I examined the response that referred to another question, and I don't see my approach to this problem anywhere in the linked question. This problem is simply a Stars and Bars problem in disguise. For Stars and Bars theory, see
this article and
this article.
Consider the following tableau
---N_1-----N_2-----N_3-----N_4-----N_5-----N_6------
The positions of the $~6~$ numbers are each an element in $~\{1,2,\cdots,49\},~$ where $~N_1 < N_2 < \cdots < N_6.~$ Assuming that the constraint against consecutive positions being chosen by any of the pairs of numbers $~[N_1:N_2], ~\cdots, [N_6:N_7]~$ is ignored, you clearly have that the number of ways of selecting these positions is clearly $~\displaystyle \binom{49}{6}.~$
Stars and Bars would approach this problem, where the constraint against consecutive positions being chosen by any of the pairs of numbers $~[N_1:N_2], ~\cdots, [N_6:N_7]~$ is ignored, as follows:
These $~6~$ positions create $~7~$ islands that represent the island before $~N_1,~$ and the islands after each of $~N_1, \cdots, N_6.~$
Denote the size of these respective islands by the variables $~x_1, ~\cdots, ~x_7.~$ Then, by Stars and Bars theory, the number of ways of selecting these $~6~$ positions, where the constraint against consecutive positions being chosen is ignored, is equal to the number of solutions to
$x_1 + x_2 + \cdots + x_k = n.~$
$x_1, \cdots, x_k \in \Bbb{Z_{\geq 0}}.$
$k = 7, ~n = 49 - 6 = 43.~$
By Stars and Bars theory, the number of solutions is $~\displaystyle \binom{n + [k-1]}{k-1} = \binom{43 + 6}{6} = \binom{49}{6}.$
Stars and Bars theory is easily adapted to include the constraint that no two selected positions are consecutive.

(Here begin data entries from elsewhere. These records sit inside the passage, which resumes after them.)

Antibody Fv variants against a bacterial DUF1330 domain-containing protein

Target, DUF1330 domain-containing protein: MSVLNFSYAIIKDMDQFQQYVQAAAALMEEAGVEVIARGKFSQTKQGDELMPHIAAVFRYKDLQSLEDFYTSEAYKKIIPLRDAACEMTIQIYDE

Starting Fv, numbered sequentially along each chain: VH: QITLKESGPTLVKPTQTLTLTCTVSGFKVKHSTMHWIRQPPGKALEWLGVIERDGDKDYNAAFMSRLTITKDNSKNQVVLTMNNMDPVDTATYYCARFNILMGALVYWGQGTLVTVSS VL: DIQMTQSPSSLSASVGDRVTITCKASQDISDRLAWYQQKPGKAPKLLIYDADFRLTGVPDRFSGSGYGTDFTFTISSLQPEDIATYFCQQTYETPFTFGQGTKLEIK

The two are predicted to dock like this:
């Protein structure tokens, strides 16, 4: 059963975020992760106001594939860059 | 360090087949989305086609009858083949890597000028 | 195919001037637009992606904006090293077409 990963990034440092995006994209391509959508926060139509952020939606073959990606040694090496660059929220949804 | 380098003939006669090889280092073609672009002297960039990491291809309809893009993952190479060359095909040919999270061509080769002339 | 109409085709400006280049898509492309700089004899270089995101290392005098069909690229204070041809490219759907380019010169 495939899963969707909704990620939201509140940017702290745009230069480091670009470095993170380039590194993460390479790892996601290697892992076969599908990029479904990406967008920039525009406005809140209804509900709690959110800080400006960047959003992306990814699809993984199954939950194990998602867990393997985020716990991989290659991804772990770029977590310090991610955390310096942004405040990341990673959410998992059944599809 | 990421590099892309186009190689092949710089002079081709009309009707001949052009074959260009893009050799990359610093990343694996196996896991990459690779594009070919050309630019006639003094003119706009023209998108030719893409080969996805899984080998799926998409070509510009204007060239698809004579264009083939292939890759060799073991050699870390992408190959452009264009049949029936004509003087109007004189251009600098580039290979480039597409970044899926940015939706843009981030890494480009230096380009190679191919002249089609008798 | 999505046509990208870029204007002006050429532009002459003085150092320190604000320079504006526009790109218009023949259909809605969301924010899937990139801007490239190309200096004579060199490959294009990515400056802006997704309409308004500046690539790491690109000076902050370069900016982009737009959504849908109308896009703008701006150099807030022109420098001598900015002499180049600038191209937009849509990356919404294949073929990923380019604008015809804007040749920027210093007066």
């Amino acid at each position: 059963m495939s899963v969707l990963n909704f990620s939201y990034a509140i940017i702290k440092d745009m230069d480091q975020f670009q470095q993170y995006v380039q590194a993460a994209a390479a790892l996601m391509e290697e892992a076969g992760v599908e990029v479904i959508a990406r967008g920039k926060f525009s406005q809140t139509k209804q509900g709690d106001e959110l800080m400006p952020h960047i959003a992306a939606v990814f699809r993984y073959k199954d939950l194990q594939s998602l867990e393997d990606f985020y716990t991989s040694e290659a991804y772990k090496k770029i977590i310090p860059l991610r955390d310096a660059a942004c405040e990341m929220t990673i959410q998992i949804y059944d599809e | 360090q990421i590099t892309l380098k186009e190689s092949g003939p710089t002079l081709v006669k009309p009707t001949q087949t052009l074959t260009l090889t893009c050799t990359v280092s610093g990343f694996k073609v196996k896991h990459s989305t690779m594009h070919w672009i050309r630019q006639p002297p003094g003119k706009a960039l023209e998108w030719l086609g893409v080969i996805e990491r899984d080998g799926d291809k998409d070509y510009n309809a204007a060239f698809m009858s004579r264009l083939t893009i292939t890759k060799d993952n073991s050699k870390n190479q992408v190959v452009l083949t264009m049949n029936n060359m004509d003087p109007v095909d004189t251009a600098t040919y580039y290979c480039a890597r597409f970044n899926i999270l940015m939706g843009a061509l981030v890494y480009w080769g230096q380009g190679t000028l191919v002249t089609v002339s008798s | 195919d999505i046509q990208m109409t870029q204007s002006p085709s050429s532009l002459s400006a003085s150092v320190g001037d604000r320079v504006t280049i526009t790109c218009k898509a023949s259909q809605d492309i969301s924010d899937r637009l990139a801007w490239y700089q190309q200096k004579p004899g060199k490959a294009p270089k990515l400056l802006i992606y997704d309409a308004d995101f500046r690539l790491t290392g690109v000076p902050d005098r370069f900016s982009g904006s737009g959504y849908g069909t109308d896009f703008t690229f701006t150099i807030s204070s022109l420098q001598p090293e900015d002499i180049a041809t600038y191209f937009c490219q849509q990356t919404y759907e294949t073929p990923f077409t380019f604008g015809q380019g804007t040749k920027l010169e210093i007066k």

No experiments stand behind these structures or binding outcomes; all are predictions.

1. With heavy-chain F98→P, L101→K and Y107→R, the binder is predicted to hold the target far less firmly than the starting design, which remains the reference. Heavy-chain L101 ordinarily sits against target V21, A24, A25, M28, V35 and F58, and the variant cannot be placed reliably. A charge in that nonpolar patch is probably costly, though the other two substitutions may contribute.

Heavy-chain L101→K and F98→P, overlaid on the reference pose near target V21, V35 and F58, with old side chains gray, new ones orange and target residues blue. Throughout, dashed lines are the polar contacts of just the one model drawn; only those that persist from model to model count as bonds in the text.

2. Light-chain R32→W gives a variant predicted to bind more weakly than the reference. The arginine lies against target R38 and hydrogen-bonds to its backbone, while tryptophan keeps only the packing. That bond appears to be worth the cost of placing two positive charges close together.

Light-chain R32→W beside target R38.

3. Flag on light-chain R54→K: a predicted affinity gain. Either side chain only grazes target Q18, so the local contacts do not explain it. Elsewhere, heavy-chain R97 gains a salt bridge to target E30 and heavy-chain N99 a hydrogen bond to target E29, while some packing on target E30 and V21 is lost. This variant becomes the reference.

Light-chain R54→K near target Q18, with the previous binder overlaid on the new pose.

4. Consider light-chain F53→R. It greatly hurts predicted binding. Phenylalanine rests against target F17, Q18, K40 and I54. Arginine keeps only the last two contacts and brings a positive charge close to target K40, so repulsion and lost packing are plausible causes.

This will be true, if and only if each of the variables $~x_2, \cdots, x_6~$ is $~\geq 1.~$
To use basic Stars and Bars theory, against the included constraint, simply employ the change of variables $~y_i = x_i - 1 ~: ~i \in \{2,3,\cdots,6\}.~$
So, the problem has changed to
$x_1 + y_2 + \cdots + y_6 + x_7 = (49 - 6) - 5 = 38.~$
$x_1, x_7 \in \Bbb{Z_{\geq 0}}.$
$y_2, \cdots, y_6 \in \Bbb{Z_{\geq 0}}.$
By Stars and Bars theory, the enumeration is
$~\displaystyle \binom{38 + 6}{6} = \binom{44}{6}.$
By analogy, the enumeration of the broader question of $~k~$ non-consecutive numbers being chosen from $~\{1,2,\cdots,n\},~$ may be approached as follows:
You want the enumeration of the number of solutions to
$x_1 + \cdots + x_{k+1} = (n - k).$
$x_1, x_{k+1} \in \Bbb{Z_{\geq 0}}.$
$x_2, \cdots, x_k \in \Bbb{Z_{\geq 1}}.$
Employing the change of variables $~y_i = x_i - 1 ~: i \in \{2,\cdots,k\},~$ you want the enumeration of the number of solutions to
$x_1 + y_2 + \cdots + y_k + x_{k+1} = (n - k) - (k-1) = (n + 1 - 2k).$
$x_1, x_{k+1} \in \Bbb{Z_{\geq 0}}.$
$y_2, \cdots, y_k \in \Bbb{Z_{\geq 0}}.$
By Stars and Bars theory, the answer to the broader question is therefore $~\displaystyle \binom{[n + 1 - 2k] + [k]}{k} = \binom{n + 1 - k}{k}.$
Note that when $~(n + 1 - 2k) \in \Bbb{Z_{< 0}},~$ then since each of the variables $~x_1, x_{k+1}, y_2, \cdots, y_k~$ is non-negative, the number of solutions will be $~0.$